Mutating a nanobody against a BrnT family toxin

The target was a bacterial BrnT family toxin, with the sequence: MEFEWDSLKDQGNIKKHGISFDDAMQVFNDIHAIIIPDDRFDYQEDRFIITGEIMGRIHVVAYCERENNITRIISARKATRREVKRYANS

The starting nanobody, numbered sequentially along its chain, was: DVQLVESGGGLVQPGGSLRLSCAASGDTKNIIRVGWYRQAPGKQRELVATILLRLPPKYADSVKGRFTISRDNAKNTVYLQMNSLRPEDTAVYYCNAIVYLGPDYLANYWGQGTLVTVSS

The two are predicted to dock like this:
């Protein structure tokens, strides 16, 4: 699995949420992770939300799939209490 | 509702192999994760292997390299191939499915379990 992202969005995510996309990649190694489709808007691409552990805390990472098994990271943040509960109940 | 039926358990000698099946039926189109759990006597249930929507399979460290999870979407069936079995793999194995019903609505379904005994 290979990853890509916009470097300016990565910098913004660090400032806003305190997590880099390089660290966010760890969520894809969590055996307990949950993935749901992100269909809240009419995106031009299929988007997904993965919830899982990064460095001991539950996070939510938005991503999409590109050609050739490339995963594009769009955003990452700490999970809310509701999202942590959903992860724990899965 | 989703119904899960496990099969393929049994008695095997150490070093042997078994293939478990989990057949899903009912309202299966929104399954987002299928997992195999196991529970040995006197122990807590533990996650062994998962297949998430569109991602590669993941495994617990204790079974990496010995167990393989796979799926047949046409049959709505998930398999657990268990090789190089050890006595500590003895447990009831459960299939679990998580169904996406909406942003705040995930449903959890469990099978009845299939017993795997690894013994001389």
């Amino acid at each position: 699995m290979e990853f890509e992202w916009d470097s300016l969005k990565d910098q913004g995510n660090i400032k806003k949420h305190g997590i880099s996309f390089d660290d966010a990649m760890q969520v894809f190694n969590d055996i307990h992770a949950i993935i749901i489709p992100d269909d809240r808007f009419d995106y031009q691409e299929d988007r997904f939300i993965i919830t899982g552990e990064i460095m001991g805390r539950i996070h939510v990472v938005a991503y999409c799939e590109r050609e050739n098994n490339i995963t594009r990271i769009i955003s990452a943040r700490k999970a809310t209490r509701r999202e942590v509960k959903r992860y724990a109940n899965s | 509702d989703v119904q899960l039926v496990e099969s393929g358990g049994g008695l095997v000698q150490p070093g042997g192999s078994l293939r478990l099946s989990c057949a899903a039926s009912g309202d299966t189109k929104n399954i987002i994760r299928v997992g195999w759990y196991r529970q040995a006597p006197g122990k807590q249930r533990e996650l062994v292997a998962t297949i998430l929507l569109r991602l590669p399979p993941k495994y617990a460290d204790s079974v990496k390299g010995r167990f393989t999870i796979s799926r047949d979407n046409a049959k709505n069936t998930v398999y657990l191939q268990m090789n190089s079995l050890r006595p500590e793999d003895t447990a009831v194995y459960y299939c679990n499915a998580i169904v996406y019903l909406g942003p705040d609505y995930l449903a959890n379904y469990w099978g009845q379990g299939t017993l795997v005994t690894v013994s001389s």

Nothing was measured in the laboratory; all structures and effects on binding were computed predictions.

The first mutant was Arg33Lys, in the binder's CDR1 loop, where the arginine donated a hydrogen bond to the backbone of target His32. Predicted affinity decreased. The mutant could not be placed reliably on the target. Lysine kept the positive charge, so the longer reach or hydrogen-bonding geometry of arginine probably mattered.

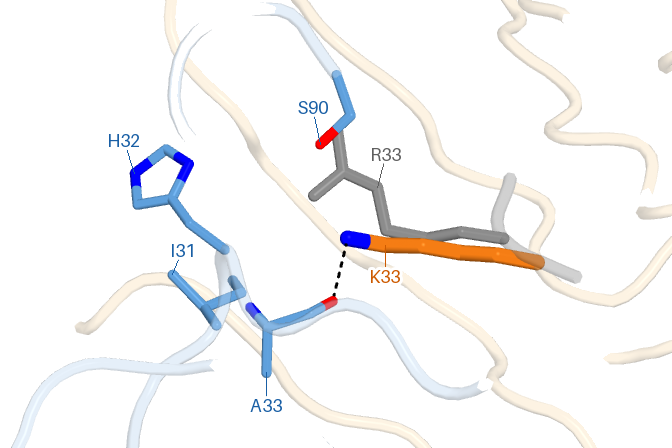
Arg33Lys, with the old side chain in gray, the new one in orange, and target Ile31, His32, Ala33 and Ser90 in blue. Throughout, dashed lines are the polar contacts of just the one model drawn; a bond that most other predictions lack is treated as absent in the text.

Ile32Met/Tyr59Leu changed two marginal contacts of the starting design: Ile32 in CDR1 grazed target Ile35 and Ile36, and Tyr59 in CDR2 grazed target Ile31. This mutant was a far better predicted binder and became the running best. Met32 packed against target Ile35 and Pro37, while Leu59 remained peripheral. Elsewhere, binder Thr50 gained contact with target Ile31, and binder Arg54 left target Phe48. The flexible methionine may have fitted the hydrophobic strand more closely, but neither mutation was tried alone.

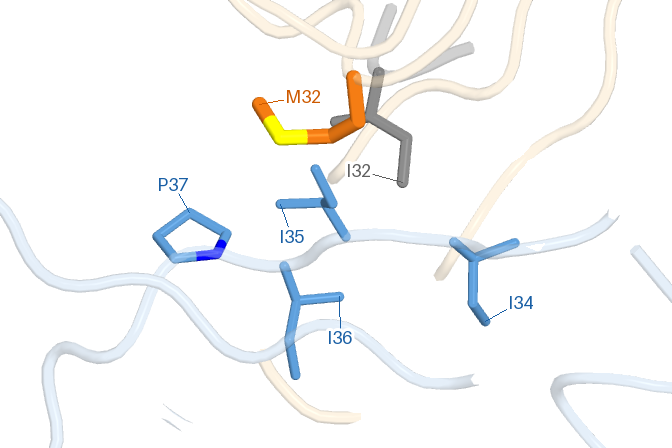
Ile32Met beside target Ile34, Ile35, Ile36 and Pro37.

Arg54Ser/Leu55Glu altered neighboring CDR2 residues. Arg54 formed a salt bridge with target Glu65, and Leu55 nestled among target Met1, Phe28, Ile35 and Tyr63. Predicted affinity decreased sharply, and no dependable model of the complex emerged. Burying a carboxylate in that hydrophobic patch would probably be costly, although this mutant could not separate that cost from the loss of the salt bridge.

§ **EXERCISE DIRECTIONS**:
When a line of the records holds the word "toxin", copy that line.

§ **SOLUTION FOR THIS PROBLEM**:
Mutating a nanobody against a BrnT family toxin
The target was a bacterial BrnT family toxin, with the sequence: MEFEWDSLKDQGNIKKHGISFDDAMQVFNDIHAIIIPDDRFDYQEDRFIITGEIMGRIHVVAYCERENNITRIISARKATRREVKRYANS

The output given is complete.